Thursday, May 19, 2011
4:00 - 5:30 p.m.
5th floor conference room
Woodrow Wilson International Center for Scholars
Joining Barnes will be Karel C. Berkhoff, who is Maurice C. Shapiro Senior Scholar-in-Residence at the United States Holocaust Memorial Museum (USHMM) and associate professor at the Center for Holocaust and Genocide Studies of the Royal Netherlands Academy of Arts and Sciences.
Steven A. Barnes is an associate professor of Russian history and director of the Center for Eurasian Studies at George Mason University. He is founder and co-blogger at the Russian History Blog and served as the project director and lead historian for the web exhibit Gulag: Many Days, Many Lives. Barnes has published widely on a number of topics dealing with Soviet cultural and social history. His articles have appeared in the Slavic Review, Kritika, and International Labor and Working Class History. Barnes’s latest research focuses on post-1968 Soviet history. This book project will examine the information flow in a highly authoritarian state, the popular response to conflicting information, and the relationship between the loss of ideological fervor and the daily life of Soviet citizens.

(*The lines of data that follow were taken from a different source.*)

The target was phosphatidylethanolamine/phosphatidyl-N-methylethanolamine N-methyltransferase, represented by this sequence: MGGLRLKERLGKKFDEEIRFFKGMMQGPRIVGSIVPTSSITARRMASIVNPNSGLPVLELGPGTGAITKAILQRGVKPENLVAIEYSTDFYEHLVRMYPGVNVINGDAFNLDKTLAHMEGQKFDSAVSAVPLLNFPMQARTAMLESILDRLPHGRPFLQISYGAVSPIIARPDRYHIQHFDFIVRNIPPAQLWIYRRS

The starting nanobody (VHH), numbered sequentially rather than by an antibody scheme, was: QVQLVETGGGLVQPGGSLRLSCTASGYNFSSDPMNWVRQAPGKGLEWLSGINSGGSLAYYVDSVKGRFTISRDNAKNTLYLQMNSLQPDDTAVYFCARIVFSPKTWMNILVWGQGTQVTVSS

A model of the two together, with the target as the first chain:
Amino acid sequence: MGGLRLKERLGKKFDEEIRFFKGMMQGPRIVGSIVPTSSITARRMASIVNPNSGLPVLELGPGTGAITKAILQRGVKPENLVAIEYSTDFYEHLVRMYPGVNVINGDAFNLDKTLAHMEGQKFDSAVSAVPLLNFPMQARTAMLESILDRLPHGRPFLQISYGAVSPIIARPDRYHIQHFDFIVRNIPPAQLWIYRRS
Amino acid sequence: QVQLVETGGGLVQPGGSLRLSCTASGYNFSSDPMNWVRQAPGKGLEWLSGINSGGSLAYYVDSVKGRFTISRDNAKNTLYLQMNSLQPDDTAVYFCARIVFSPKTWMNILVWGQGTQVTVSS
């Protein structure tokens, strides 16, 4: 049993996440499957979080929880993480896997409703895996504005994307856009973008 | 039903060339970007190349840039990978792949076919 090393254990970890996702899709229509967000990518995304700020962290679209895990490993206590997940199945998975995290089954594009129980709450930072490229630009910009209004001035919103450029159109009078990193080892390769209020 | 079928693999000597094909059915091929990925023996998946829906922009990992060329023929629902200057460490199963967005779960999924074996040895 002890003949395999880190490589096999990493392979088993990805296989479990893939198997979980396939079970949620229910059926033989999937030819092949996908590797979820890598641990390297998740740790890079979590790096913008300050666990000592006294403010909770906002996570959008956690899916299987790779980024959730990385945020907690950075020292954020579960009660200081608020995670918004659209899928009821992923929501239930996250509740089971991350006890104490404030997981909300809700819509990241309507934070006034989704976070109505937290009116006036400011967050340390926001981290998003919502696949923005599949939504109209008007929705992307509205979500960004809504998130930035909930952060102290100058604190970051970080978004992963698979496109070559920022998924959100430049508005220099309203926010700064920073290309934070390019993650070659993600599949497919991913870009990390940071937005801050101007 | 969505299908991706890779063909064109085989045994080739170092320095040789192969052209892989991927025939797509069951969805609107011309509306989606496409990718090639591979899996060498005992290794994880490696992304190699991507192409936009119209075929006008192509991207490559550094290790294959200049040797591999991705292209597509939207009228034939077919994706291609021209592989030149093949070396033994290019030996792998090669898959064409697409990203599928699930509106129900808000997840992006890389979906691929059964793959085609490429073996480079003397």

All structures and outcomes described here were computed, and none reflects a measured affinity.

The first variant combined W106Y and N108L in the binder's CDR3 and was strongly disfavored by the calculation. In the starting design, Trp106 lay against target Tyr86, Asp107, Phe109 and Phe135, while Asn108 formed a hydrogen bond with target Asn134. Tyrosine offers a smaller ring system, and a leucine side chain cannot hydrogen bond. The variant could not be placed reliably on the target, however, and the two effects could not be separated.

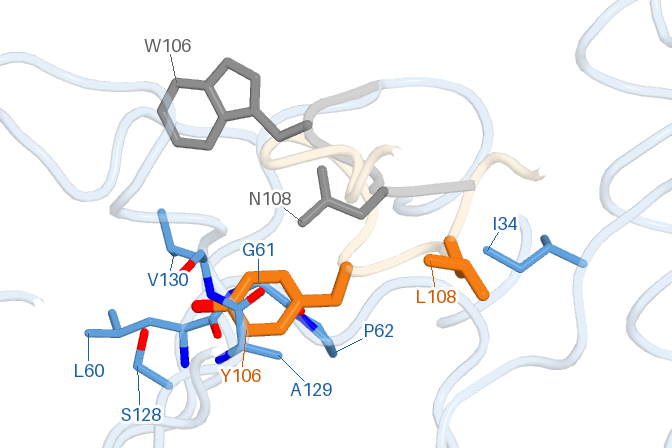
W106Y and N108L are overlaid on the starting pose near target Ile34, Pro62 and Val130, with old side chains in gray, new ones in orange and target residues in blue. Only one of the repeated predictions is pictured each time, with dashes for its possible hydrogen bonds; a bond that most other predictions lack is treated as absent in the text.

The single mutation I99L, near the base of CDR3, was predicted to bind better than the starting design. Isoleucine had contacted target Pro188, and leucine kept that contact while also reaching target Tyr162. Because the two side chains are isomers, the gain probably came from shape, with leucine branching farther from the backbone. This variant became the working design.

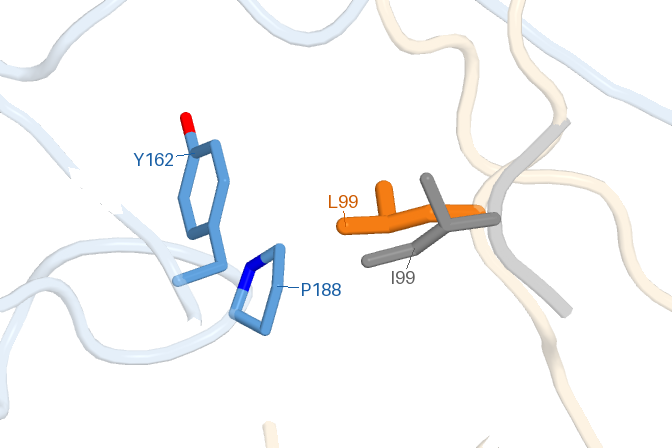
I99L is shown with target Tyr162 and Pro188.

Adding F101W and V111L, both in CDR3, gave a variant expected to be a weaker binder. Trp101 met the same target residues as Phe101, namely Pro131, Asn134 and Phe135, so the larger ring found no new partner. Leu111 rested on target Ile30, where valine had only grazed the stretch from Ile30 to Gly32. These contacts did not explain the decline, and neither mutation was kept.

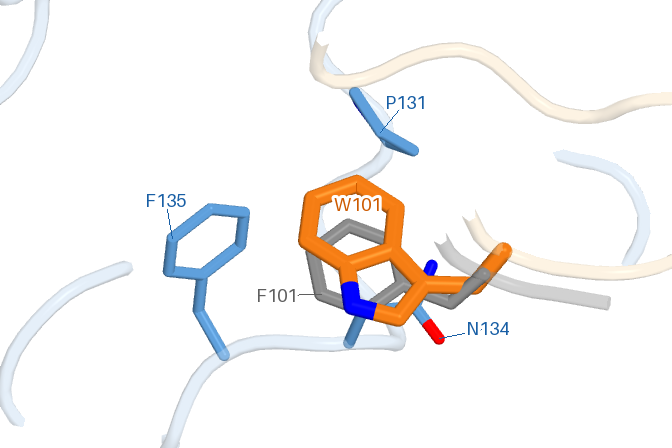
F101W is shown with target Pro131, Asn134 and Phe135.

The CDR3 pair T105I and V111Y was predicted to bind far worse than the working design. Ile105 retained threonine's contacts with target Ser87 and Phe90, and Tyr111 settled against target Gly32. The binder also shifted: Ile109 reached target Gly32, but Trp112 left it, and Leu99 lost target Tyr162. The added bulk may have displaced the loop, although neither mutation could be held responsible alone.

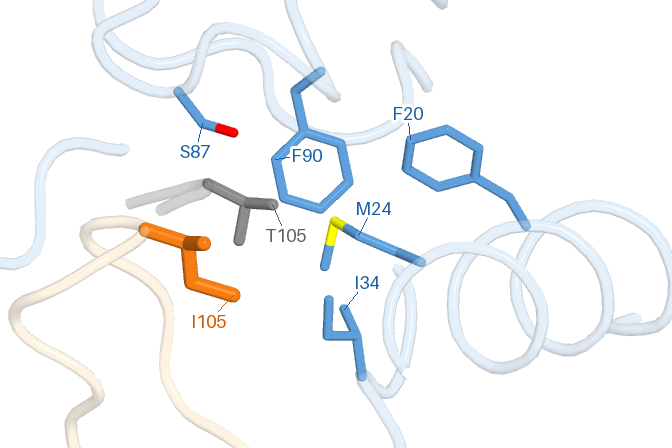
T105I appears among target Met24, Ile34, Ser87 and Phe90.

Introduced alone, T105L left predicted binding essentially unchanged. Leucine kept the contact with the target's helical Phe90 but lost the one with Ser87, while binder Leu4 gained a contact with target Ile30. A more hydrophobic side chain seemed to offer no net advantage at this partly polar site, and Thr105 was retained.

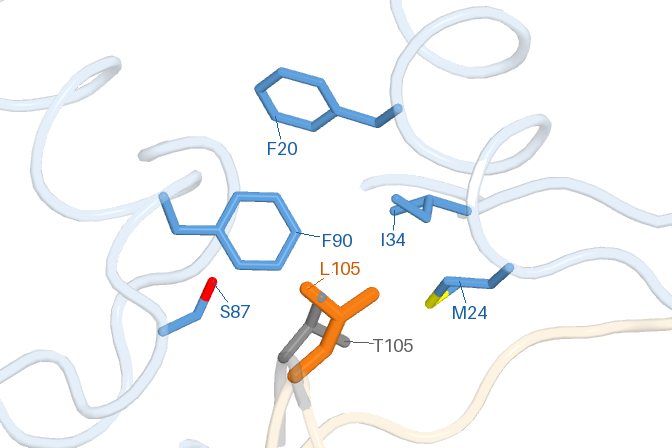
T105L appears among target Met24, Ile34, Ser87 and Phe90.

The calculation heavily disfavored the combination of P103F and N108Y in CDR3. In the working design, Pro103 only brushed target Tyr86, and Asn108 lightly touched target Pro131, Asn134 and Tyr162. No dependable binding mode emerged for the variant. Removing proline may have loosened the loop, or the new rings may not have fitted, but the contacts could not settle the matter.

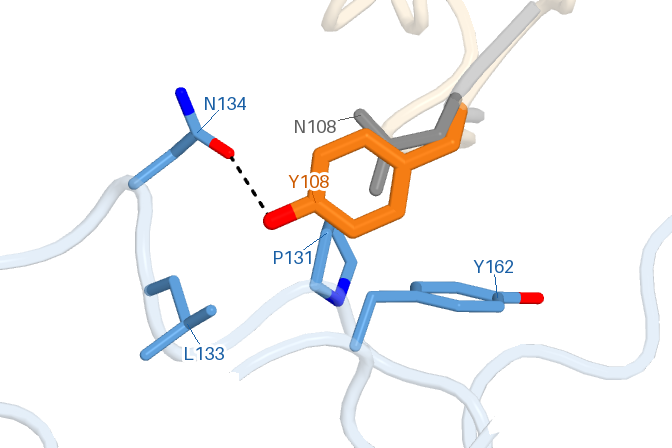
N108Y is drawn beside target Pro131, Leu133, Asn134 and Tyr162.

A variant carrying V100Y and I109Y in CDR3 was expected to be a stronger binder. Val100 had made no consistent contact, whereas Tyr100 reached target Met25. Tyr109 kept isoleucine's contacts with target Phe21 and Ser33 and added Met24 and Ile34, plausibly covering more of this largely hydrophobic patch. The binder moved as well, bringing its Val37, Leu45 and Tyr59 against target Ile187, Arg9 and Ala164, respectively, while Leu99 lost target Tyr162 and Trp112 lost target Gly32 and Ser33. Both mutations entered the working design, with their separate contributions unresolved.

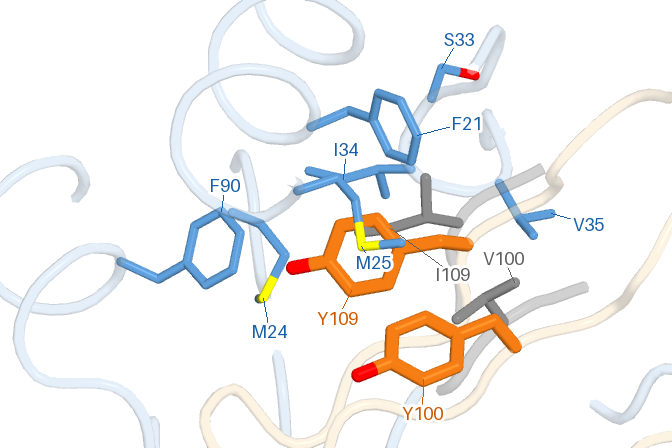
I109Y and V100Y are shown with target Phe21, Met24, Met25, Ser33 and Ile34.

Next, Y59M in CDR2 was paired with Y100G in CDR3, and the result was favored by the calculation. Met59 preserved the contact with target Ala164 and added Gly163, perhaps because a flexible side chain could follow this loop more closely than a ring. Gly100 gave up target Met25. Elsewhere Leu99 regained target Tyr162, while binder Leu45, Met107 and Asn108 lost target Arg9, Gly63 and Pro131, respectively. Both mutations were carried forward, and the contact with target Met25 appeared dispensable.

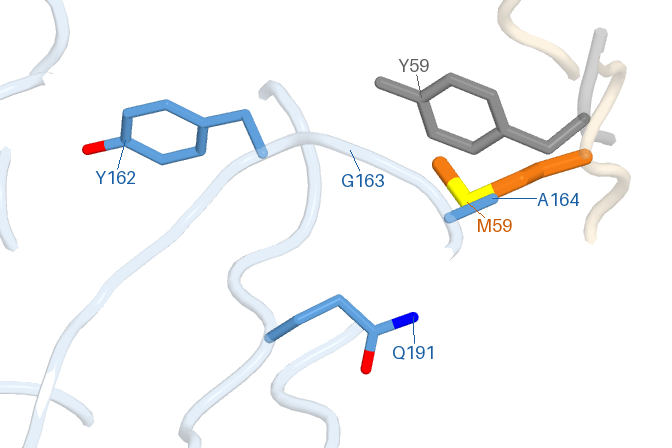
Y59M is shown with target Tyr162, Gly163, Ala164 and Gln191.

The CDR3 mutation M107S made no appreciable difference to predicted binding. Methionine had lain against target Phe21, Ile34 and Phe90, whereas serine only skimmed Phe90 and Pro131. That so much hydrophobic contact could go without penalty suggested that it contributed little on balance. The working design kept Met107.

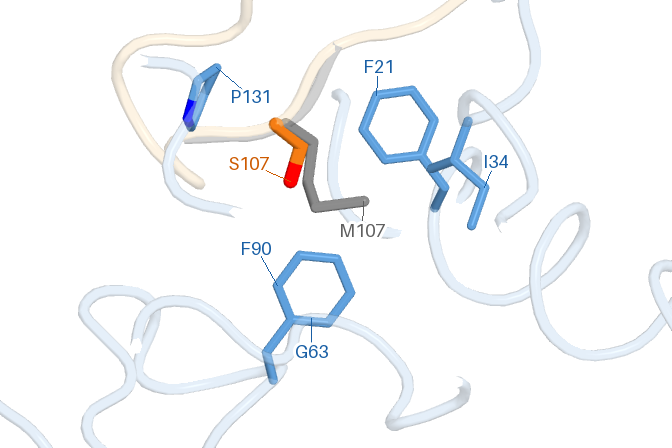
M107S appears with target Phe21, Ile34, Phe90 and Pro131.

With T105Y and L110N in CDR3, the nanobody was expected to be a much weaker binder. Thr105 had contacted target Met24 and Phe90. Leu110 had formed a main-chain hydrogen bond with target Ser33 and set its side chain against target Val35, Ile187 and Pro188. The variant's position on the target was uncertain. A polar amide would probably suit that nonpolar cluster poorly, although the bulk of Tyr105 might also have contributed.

Karel C. Berkhoff is Maurice C. Shapiro Senior Scholar-in-Residence at the United States Holocaust Memorial Museum (USHMM) and associate professor at the Center for Holocaust and Genocide Studies of the Royal Netherlands Academy of Arts and Sciences. He is the author of Harvest of Despair: Life and Death in Ukraine under Nazi Rule and has been working on a monograph detailing the Soviet home front propaganda from 1941 to 1945. His publications include articles on the portrayal of the Holocaust in Soviet media during WWII, the Babi Yar Massacre, and the Ukrainian nationalist sentiments towards Germans and Jews in the early 1940s. Berkhoff’s works have been featured in renowned scholarly journals, such as Kritika, Explorations in Russian and Eurasian History, and Harvard Ukrainian Studies. In addition, Berkhoff has given a number of radio and TV interviews on a wide array of topics covering various aspects of the Holocaust in Eastern Europe. His latest research focuses on the mass murders near Kiev, in particular Babi Yar – site of the largest single Nazi shooting of Jews in the entire Soviet Union. Berkhoff holds a Ph.D. degree in history from the University of Toronto and two Doctorandus degrees in Russian studies and history from the University of Amsterdam.